Records excerpted from a collection:
━━━━━━

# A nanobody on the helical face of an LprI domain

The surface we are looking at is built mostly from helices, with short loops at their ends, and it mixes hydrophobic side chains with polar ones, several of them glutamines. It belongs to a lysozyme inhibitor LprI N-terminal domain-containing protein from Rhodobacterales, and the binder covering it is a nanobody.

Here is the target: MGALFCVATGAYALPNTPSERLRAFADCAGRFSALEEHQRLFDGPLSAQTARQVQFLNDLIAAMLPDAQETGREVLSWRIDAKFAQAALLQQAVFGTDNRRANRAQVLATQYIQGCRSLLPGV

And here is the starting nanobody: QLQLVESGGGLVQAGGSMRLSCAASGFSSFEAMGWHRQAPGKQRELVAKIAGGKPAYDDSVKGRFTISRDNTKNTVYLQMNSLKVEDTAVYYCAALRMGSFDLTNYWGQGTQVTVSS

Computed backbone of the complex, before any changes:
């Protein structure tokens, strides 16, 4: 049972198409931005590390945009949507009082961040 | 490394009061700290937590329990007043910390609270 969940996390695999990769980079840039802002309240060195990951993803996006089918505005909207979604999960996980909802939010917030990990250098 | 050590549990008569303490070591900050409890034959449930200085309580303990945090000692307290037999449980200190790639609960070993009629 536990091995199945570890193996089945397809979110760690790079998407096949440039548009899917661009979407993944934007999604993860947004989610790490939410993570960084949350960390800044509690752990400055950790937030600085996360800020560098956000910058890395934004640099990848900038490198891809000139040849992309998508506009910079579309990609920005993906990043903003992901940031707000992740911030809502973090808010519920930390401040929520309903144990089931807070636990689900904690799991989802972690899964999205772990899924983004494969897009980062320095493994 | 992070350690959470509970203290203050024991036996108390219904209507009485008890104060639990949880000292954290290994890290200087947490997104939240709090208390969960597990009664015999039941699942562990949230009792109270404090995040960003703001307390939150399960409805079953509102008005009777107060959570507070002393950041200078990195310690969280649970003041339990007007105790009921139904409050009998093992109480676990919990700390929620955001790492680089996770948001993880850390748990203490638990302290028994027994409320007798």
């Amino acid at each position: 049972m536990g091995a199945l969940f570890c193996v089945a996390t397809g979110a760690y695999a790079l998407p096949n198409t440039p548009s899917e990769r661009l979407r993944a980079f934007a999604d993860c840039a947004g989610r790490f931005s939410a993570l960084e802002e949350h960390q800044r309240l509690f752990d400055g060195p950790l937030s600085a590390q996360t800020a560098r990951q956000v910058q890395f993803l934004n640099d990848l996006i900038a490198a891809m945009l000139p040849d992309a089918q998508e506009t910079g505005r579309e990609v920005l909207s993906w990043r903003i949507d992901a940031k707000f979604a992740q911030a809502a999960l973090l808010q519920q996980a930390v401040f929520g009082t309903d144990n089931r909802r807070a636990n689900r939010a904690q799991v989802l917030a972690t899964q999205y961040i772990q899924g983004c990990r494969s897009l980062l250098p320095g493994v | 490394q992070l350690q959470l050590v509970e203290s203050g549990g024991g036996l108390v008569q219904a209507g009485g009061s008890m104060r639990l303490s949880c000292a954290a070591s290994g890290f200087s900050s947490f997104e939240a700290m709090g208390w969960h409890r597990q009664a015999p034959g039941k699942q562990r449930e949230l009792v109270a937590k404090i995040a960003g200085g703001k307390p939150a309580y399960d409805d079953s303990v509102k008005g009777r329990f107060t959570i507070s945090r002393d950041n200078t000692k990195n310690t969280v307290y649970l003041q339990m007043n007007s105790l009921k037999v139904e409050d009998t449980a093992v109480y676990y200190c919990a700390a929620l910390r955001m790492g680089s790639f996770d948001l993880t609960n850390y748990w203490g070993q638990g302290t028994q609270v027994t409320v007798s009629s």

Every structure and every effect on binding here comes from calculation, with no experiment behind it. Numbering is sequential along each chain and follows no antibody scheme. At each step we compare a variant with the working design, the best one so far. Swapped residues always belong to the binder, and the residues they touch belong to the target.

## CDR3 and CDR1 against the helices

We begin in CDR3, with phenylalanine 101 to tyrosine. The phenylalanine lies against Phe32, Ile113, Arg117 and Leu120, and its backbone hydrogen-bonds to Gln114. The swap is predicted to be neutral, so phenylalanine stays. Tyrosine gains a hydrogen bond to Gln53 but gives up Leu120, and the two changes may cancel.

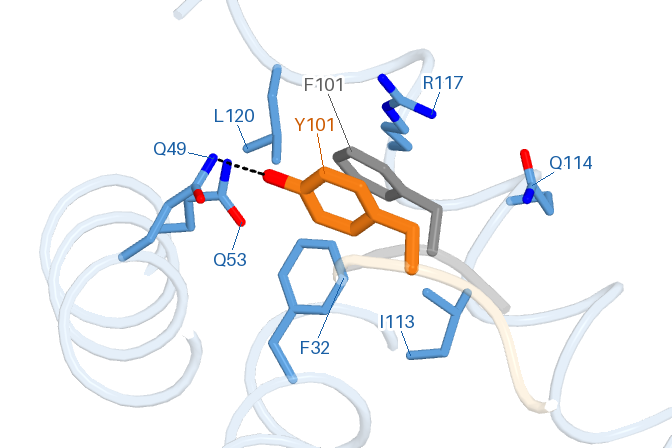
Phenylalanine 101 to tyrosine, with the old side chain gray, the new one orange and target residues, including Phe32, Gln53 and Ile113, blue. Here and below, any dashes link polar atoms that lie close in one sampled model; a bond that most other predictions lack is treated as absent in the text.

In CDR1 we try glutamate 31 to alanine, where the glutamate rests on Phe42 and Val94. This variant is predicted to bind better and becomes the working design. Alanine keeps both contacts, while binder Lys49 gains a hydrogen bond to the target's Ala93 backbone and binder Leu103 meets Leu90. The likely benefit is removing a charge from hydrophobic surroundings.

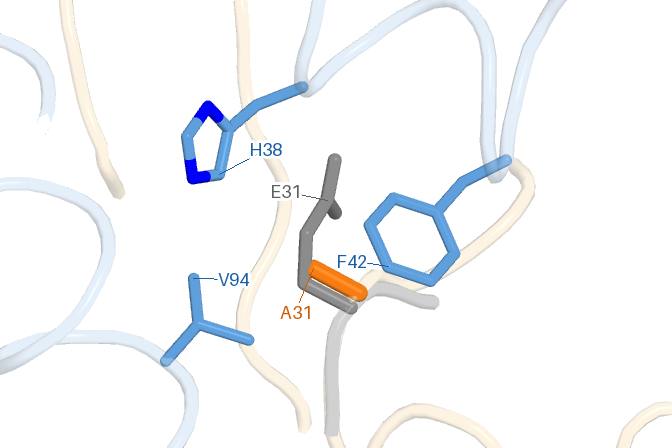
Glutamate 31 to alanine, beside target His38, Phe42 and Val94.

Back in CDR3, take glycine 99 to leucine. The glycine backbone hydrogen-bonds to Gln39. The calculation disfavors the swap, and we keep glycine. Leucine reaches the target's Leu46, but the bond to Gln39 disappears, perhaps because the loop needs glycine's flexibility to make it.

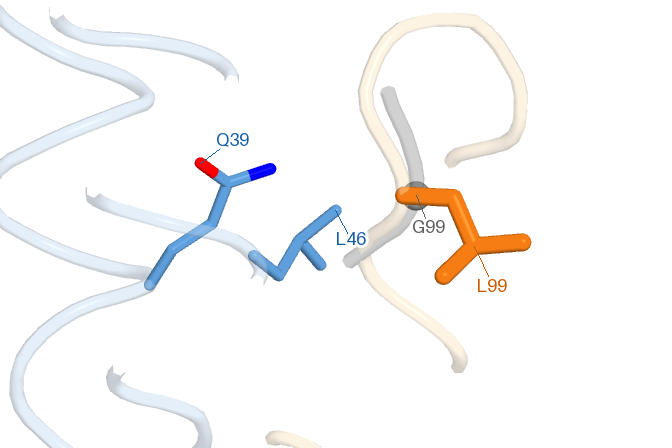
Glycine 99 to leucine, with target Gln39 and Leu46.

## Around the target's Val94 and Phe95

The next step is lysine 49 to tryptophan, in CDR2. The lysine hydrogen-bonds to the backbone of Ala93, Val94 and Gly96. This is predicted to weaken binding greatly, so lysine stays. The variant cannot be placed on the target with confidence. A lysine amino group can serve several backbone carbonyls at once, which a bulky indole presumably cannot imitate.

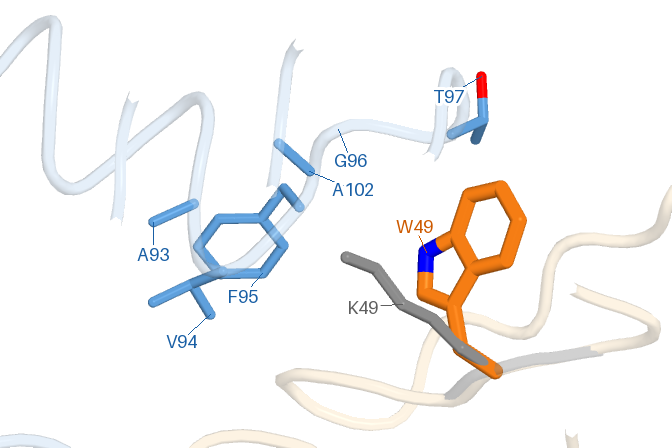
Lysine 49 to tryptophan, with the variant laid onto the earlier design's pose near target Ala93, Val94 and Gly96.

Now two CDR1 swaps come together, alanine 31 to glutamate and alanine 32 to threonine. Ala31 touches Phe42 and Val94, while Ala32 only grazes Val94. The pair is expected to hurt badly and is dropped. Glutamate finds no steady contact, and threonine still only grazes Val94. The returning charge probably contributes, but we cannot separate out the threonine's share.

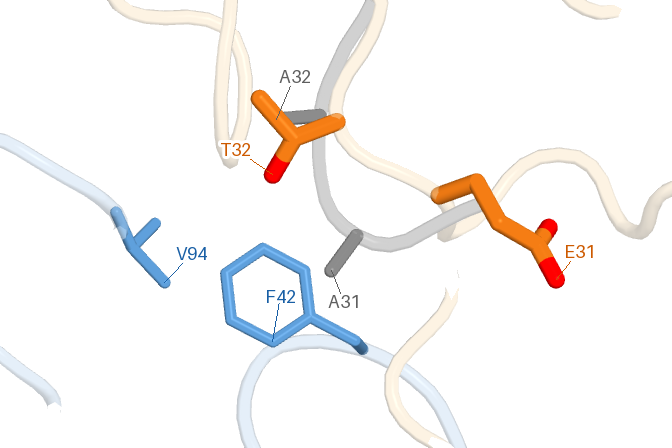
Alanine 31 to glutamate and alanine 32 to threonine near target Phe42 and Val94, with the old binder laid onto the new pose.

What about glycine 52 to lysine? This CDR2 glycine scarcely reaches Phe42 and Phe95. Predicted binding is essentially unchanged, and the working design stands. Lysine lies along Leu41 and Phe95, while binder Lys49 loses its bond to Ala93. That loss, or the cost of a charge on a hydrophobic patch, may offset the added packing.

━━━━━━

With the pictures removed, print only the lines starting at the line that has "The next step" and ending at the line that has "Alanine 31 to glutamate and alanine 32 to threonine near", both ends included, exactly as they stand above.

The next step is lysine 49 to tryptophan, in CDR2. The lysine hydrogen-bonds to the backbone of Ala93, Val94 and Gly96. This is predicted to weaken binding greatly, so lysine stays. The variant cannot be placed on the target with confidence. A lysine amino group can serve several backbone carbonyls at once, which a bulky indole presumably cannot imitate.

Lysine 49 to tryptophan, with the variant laid onto the earlier design's pose near target Ala93, Val94 and Gly96.

Now two CDR1 swaps come together, alanine 31 to glutamate and alanine 32 to threonine. Ala31 touches Phe42 and Val94, while Ala32 only grazes Val94. The pair is expected to hurt badly and is dropped. Glutamate finds no steady contact, and threonine still only grazes Val94. The returning charge probably contributes, but we cannot separate out the threonine's share.

Alanine 31 to glutamate and alanine 32 to threonine near target Phe42 and Val94, with the old binder laid onto the new pose.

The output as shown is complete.